VEGAN PAD THAI RECIPE BY TASTY



Vegan Pad Thai Recipe by Tasty image

Here's what you need: rice vinegar, soy sauce, brown sugar, vegan worcestershire, tamarind paste, dried rice noodles, peanut oil, green onion, red thai chiles, garlic, carrots, bean sprout, roasted unsalted peanut, tofu

Provided by Merle O'Neal

Categories     Dinner

Yield 2 servings

Number Of Ingredients 14

¼ cup rice vinegar
⅓ cup soy sauce
⅓ cup brown sugar
¼ cup vegan worcestershire
¼ cup tamarind paste
8 oz dried rice noodles
2 tablespoons peanut oil
½ bunch green onion, or chinese chives. sliced plus more for serving
2 red thai chiles, sliced, plus more for serving
2 cloves garlic, minced
2 carrots, peeled into ribbons
½ cup bean sprout
¼ cup roasted unsalted peanut
8 oz tofu, cooked, cubed

Steps:

  • Soak the rice noodles in room-temperature water for 30 minutes prior to cooking.
  • Make the sauce: in a small saucepan over medium-high heat, whisk together the rice vinegar, soy sauce, brown sugar, Worcestershire sauce, and tamarind paste.
  • Bring to a boil, then reduce the heat to low. Simmer for 5 minutes, stirring constantly, until the sauce thickens and coats the back of a wooden spoon. Remove the sauce from the heat and set aside.
  • Heat a large cast-iron pan or wok over high heat. Add the peanut oil, scallions, chiles, and garlic.

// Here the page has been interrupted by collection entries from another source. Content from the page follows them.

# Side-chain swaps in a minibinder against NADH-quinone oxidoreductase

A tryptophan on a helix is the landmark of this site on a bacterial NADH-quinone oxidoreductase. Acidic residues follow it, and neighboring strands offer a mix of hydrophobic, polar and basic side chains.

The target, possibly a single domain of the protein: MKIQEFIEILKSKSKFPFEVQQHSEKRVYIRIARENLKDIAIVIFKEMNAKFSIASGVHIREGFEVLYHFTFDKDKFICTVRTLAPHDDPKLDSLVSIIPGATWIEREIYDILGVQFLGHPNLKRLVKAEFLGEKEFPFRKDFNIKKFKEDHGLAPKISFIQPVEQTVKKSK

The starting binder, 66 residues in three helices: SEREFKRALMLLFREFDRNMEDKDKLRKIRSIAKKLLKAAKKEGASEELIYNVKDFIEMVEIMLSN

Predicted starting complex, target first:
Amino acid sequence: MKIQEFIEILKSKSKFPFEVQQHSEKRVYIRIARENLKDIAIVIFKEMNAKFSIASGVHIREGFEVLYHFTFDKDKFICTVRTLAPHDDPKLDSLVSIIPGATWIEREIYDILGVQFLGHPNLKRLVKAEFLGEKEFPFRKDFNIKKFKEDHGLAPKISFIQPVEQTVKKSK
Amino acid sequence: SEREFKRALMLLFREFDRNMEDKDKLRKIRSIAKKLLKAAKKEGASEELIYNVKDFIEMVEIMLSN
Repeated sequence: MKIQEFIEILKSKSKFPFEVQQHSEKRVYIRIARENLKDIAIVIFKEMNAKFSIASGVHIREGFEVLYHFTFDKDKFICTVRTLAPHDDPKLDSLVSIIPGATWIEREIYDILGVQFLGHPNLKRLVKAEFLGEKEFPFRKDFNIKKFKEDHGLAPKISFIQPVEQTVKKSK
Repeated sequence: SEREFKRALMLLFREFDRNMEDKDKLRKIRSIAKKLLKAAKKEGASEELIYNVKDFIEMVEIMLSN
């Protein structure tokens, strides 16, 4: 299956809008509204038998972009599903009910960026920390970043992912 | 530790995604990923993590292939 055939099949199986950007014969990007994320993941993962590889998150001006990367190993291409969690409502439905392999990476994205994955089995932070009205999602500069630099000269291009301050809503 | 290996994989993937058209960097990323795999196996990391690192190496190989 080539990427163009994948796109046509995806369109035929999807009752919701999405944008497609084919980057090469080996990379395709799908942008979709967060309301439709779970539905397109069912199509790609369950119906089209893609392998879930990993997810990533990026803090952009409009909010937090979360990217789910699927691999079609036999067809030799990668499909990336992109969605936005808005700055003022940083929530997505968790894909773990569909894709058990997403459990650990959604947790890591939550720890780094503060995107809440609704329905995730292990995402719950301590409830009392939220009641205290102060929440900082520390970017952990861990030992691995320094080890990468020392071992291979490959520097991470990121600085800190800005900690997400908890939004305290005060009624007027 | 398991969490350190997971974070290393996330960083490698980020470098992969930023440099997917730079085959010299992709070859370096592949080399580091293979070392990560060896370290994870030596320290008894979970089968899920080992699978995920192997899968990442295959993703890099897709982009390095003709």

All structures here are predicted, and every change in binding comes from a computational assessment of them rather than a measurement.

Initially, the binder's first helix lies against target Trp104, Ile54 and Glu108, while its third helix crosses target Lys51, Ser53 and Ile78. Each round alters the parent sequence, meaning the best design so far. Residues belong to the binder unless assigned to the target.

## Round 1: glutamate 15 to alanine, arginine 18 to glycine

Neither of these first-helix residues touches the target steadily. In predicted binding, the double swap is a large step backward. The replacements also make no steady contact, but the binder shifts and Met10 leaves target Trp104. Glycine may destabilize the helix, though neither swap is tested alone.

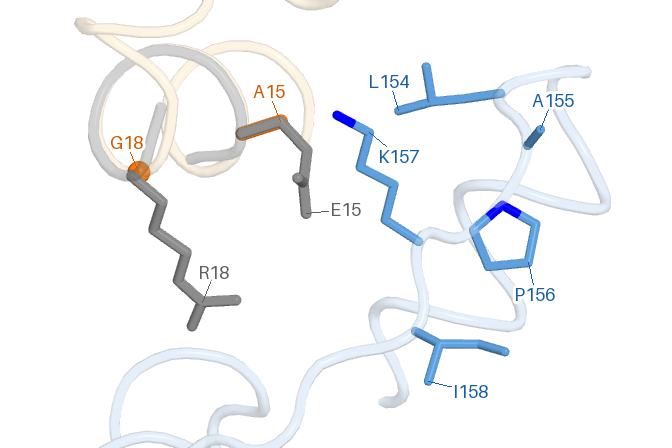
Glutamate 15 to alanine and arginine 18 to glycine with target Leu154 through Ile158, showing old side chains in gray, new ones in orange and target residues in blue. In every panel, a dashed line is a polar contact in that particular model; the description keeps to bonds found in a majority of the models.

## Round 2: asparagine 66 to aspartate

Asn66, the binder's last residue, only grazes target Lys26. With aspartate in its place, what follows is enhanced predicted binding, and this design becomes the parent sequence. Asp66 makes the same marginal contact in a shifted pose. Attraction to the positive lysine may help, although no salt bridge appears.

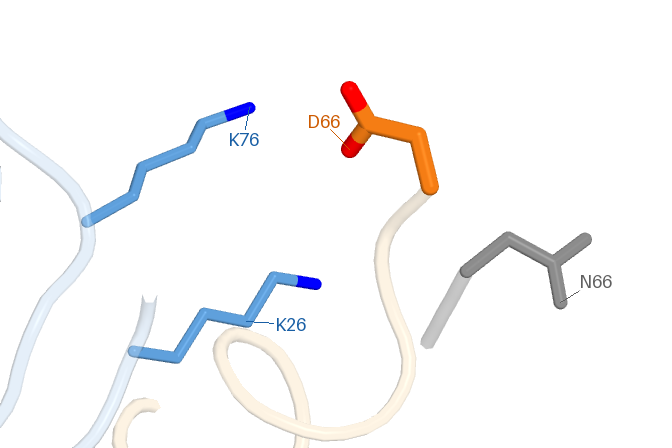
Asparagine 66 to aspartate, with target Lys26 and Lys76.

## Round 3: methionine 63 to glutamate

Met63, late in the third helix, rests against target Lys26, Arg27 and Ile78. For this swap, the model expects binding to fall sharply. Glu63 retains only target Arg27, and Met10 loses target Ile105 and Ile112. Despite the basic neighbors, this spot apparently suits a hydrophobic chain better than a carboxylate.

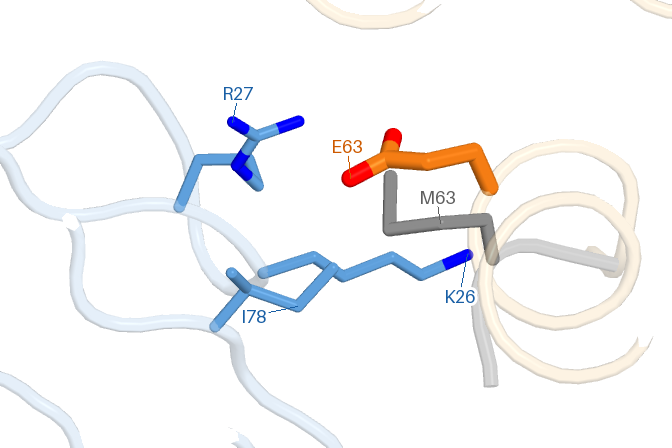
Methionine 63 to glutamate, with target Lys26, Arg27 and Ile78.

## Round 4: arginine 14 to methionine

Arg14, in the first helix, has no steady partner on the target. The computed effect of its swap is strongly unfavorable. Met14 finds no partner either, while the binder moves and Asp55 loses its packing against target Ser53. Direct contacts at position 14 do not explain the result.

Stir, and cook for about 2 minutes until scallions soften.
  • Add the carrots, stir to incorporate, and cook for about 1 minute. Add the bean sprouts and stir to incorporate.
  • Add soaked rice noodles and stir to evenly distribute all ingredients, then stir for 1-2 minutes to heat the noodles through.
  • Add the sauce and stir to combine.
  • Add the tofu, stir to incorporate, and remove the pan from the heat.
  • Serve immediately with peanuts, bean sprouts, scallions, and red chiles, if desired.
  • Enjoy!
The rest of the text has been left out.